Records from a data source:

___

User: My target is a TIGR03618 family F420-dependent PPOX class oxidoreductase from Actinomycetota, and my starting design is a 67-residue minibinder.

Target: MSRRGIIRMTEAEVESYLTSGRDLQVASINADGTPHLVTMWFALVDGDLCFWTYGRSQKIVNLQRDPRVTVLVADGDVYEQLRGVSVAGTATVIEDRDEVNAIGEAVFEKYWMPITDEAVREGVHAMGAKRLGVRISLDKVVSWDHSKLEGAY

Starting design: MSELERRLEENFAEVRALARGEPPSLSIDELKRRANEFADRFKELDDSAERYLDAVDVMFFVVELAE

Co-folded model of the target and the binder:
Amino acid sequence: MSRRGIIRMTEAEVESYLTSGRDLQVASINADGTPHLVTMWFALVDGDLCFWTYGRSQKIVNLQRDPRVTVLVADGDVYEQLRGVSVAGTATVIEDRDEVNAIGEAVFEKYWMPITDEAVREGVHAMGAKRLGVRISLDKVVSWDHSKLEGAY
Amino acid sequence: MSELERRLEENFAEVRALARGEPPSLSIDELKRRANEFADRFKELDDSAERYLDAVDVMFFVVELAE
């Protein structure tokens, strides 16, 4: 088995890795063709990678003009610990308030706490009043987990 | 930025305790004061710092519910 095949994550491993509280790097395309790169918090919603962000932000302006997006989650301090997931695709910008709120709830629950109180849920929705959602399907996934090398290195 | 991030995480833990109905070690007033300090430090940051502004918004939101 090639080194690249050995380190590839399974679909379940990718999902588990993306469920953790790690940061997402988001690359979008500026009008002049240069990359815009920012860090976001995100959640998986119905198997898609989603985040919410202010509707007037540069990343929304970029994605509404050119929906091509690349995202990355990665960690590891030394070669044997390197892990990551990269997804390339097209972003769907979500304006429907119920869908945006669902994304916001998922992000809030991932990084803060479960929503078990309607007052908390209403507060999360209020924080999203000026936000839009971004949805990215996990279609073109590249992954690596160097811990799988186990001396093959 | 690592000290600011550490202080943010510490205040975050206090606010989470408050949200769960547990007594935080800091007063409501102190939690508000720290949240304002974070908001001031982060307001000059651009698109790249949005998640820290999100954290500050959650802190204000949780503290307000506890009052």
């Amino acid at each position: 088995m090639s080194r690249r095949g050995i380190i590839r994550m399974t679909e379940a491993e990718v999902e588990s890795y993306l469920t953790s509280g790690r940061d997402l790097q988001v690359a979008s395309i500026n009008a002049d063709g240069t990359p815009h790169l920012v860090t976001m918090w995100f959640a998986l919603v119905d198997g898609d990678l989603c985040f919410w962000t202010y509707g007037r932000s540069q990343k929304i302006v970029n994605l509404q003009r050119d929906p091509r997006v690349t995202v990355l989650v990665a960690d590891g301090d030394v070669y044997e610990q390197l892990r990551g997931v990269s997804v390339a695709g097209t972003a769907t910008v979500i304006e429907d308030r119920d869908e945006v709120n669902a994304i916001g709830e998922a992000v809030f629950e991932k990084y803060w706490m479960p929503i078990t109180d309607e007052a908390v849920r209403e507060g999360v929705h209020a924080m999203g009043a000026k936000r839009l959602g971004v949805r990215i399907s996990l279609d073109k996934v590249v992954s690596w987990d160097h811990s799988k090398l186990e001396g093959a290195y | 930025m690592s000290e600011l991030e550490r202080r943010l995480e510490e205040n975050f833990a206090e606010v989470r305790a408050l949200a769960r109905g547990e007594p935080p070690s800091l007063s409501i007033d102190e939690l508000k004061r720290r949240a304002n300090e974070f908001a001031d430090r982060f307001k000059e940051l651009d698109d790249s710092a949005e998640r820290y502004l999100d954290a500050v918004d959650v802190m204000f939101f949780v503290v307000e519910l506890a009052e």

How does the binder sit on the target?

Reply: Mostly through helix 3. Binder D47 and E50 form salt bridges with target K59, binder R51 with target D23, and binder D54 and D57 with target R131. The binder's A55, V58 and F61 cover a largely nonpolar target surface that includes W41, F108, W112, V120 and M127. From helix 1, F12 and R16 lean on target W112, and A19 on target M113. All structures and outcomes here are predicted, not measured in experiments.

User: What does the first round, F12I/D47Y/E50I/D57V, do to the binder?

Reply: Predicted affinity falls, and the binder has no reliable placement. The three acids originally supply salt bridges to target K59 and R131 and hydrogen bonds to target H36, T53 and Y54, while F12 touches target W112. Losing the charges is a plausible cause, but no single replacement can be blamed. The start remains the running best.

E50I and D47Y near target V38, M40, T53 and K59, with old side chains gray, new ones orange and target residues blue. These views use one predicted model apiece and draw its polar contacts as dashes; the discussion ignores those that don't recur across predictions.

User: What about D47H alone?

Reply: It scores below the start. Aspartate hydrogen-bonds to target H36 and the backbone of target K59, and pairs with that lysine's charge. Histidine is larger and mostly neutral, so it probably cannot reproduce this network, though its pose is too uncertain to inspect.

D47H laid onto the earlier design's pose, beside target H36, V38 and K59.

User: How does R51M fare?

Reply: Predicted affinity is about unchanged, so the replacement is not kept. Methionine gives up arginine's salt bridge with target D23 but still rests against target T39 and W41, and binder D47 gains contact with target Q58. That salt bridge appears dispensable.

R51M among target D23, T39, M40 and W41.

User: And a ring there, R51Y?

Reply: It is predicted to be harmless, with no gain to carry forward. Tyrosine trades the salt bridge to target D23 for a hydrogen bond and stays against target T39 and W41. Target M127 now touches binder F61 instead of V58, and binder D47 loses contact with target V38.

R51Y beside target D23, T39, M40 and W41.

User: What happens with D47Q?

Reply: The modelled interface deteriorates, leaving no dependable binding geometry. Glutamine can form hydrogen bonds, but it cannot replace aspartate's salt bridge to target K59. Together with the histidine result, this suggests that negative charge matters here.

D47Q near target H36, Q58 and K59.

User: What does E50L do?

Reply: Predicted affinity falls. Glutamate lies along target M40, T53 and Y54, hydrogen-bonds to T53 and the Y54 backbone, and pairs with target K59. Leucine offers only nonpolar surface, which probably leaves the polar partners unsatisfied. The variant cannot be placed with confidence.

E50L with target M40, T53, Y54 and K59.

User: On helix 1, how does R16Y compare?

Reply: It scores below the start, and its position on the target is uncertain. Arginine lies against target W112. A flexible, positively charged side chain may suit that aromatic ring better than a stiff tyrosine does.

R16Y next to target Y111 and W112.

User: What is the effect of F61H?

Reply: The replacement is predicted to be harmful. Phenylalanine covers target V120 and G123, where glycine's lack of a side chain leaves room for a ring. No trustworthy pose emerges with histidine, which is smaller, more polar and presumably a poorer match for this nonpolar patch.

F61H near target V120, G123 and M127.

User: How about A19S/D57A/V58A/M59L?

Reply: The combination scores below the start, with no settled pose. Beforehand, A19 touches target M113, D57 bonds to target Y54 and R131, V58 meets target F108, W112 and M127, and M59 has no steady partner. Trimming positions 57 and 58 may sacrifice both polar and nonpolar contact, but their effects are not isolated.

___

ACTIVITY: The whole of the data must be given back word for word.

FINISHED EXERCISE:
User: My target is a TIGR03618 family F420-dependent PPOX class oxidoreductase from Actinomycetota, and my starting design is a 67-residue minibinder.

Target: MSRRGIIRMTEAEVESYLTSGRDLQVASINADGTPHLVTMWFALVDGDLCFWTYGRSQKIVNLQRDPRVTVLVADGDVYEQLRGVSVAGTATVIEDRDEVNAIGEAVFEKYWMPITDEAVREGVHAMGAKRLGVRISLDKVVSWDHSKLEGAY

Starting design: MSELERRLEENFAEVRALARGEPPSLSIDELKRRANEFADRFKELDDSAERYLDAVDVMFFVVELAE

Co-folded model of the target and the binder:
Amino acid sequence: MSRRGIIRMTEAEVESYLTSGRDLQVASINADGTPHLVTMWFALVDGDLCFWTYGRSQKIVNLQRDPRVTVLVADGDVYEQLRGVSVAGTATVIEDRDEVNAIGEAVFEKYWMPITDEAVREGVHAMGAKRLGVRISLDKVVSWDHSKLEGAY
Amino acid sequence: MSELERRLEENFAEVRALARGEPPSLSIDELKRRANEFADRFKELDDSAERYLDAVDVMFFVVELAE
């Protein structure tokens, strides 16, 4: 088995890795063709990678003009610990308030706490009043987990 | 930025305790004061710092519910 095949994550491993509280790097395309790169918090919603962000932000302006997006989650301090997931695709910008709120709830629950109180849920929705959602399907996934090398290195 | 991030995480833990109905070690007033300090430090940051502004918004939101 090639080194690249050995380190590839399974679909379940990718999902588990993306469920953790790690940061997402988001690359979008500026009008002049240069990359815009920012860090976001995100959640998986119905198997898609989603985040919410202010509707007037540069990343929304970029994605509404050119929906091509690349995202990355990665960690590891030394070669044997390197892990990551990269997804390339097209972003769907979500304006429907119920869908945006669902994304916001998922992000809030991932990084803060479960929503078990309607007052908390209403507060999360209020924080999203000026936000839009971004949805990215996990279609073109590249992954690596160097811990799988186990001396093959 | 690592000290600011550490202080943010510490205040975050206090606010989470408050949200769960547990007594935080800091007063409501102190939690508000720290949240304002974070908001001031982060307001000059651009698109790249949005998640820290999100954290500050959650802190204000949780503290307000506890009052």
């Amino acid at each position: 088995m090639s080194r690249r095949g050995i380190i590839r994550m399974t679909e379940a491993e990718v999902e588990s890795y993306l469920t953790s509280g790690r940061d997402l790097q988001v690359a979008s395309i500026n009008a002049d063709g240069t990359p815009h790169l920012v860090t976001m918090w995100f959640a998986l919603v119905d198997g898609d990678l989603c985040f919410w962000t202010y509707g007037r932000s540069q990343k929304i302006v970029n994605l509404q003009r050119d929906p091509r997006v690349t995202v990355l989650v990665a960690d590891g301090d030394v070669y044997e610990q390197l892990r990551g997931v990269s997804v390339a695709g097209t972003a769907t910008v979500i304006e429907d308030r119920d869908e945006v709120n669902a994304i916001g709830e998922a992000v809030f629950e991932k990084y803060w706490m479960p929503i078990t109180d309607e007052a908390v849920r209403e507060g999360v929705h209020a924080m999203g009043a000026k936000r839009l959602g971004v949805r990215i399907s996990l279609d073109k996934v590249v992954s690596w987990d160097h811990s799988k090398l186990e001396g093959a290195y | 930025m690592s000290e600011l991030e550490r202080r943010l995480e510490e205040n975050f833990a206090e606010v989470r305790a408050l949200a769960r109905g547990e007594p935080p070690s800091l007063s409501i007033d102190e939690l508000k004061r720290r949240a304002n300090e974070f908001a001031d430090r982060f307001k000059e940051l651009d698109d790249s710092a949005e998640r820290y502004l999100d954290a500050v918004d959650v802190m204000f939101f949780v503290v307000e519910l506890a009052e």

How does the binder sit on the target?

Reply: Mostly through helix 3. Binder D47 and E50 form salt bridges with target K59, binder R51 with target D23, and binder D54 and D57 with target R131. The binder's A55, V58 and F61 cover a largely nonpolar target surface that includes W41, F108, W112, V120 and M127. From helix 1, F12 and R16 lean on target W112, and A19 on target M113. All structures and outcomes here are predicted, not measured in experiments.

User: What does the first round, F12I/D47Y/E50I/D57V, do to the binder?

Reply: Predicted affinity falls, and the binder has no reliable placement. The three acids originally supply salt bridges to target K59 and R131 and hydrogen bonds to target H36, T53 and Y54, while F12 touches target W112. Losing the charges is a plausible cause, but no single replacement can be blamed. The start remains the running best.

E50I and D47Y near target V38, M40, T53 and K59, with old side chains gray, new ones orange and target residues blue. These views use one predicted model apiece and draw its polar contacts as dashes; the discussion ignores those that don't recur across predictions.

User: What about D47H alone?

Reply: It scores below the start. Aspartate hydrogen-bonds to target H36 and the backbone of target K59, and pairs with that lysine's charge. Histidine is larger and mostly neutral, so it probably cannot reproduce this network, though its pose is too uncertain to inspect.

D47H laid onto the earlier design's pose, beside target H36, V38 and K59.

User: How does R51M fare?

Reply: Predicted affinity is about unchanged, so the replacement is not kept. Methionine gives up arginine's salt bridge with target D23 but still rests against target T39 and W41, and binder D47 gains contact with target Q58. That salt bridge appears dispensable.

R51M among target D23, T39, M40 and W41.

User: And a ring there, R51Y?

Reply: It is predicted to be harmless, with no gain to carry forward. Tyrosine trades the salt bridge to target D23 for a hydrogen bond and stays against target T39 and W41. Target M127 now touches binder F61 instead of V58, and binder D47 loses contact with target V38.

R51Y beside target D23, T39, M40 and W41.

User: What happens with D47Q?

Reply: The modelled interface deteriorates, leaving no dependable binding geometry. Glutamine can form hydrogen bonds, but it cannot replace aspartate's salt bridge to target K59. Together with the histidine result, this suggests that negative charge matters here.

D47Q near target H36, Q58 and K59.

User: What does E50L do?

Reply: Predicted affinity falls. Glutamate lies along target M40, T53 and Y54, hydrogen-bonds to T53 and the Y54 backbone, and pairs with target K59. Leucine offers only nonpolar surface, which probably leaves the polar partners unsatisfied. The variant cannot be placed with confidence.

E50L with target M40, T53, Y54 and K59.

User: On helix 1, how does R16Y compare?

Reply: It scores below the start, and its position on the target is uncertain. Arginine lies against target W112. A flexible, positively charged side chain may suit that aromatic ring better than a stiff tyrosine does.

R16Y next to target Y111 and W112.

User: What is the effect of F61H?

Reply: The replacement is predicted to be harmful. Phenylalanine covers target V120 and G123, where glycine's lack of a side chain leaves room for a ring. No trustworthy pose emerges with histidine, which is smaller, more polar and presumably a poorer match for this nonpolar patch.

F61H near target V120, G123 and M127.

User: How about A19S/D57A/V58A/M59L?

Reply: The combination scores below the start, with no settled pose. Beforehand, A19 touches target M113, D57 bonds to target Y54 and R131, V58 meets target F108, W112 and M127, and M59 has no steady partner. Trimming positions 57 and 58 may sacrifice both polar and nonpolar contact, but their effects are not isolated.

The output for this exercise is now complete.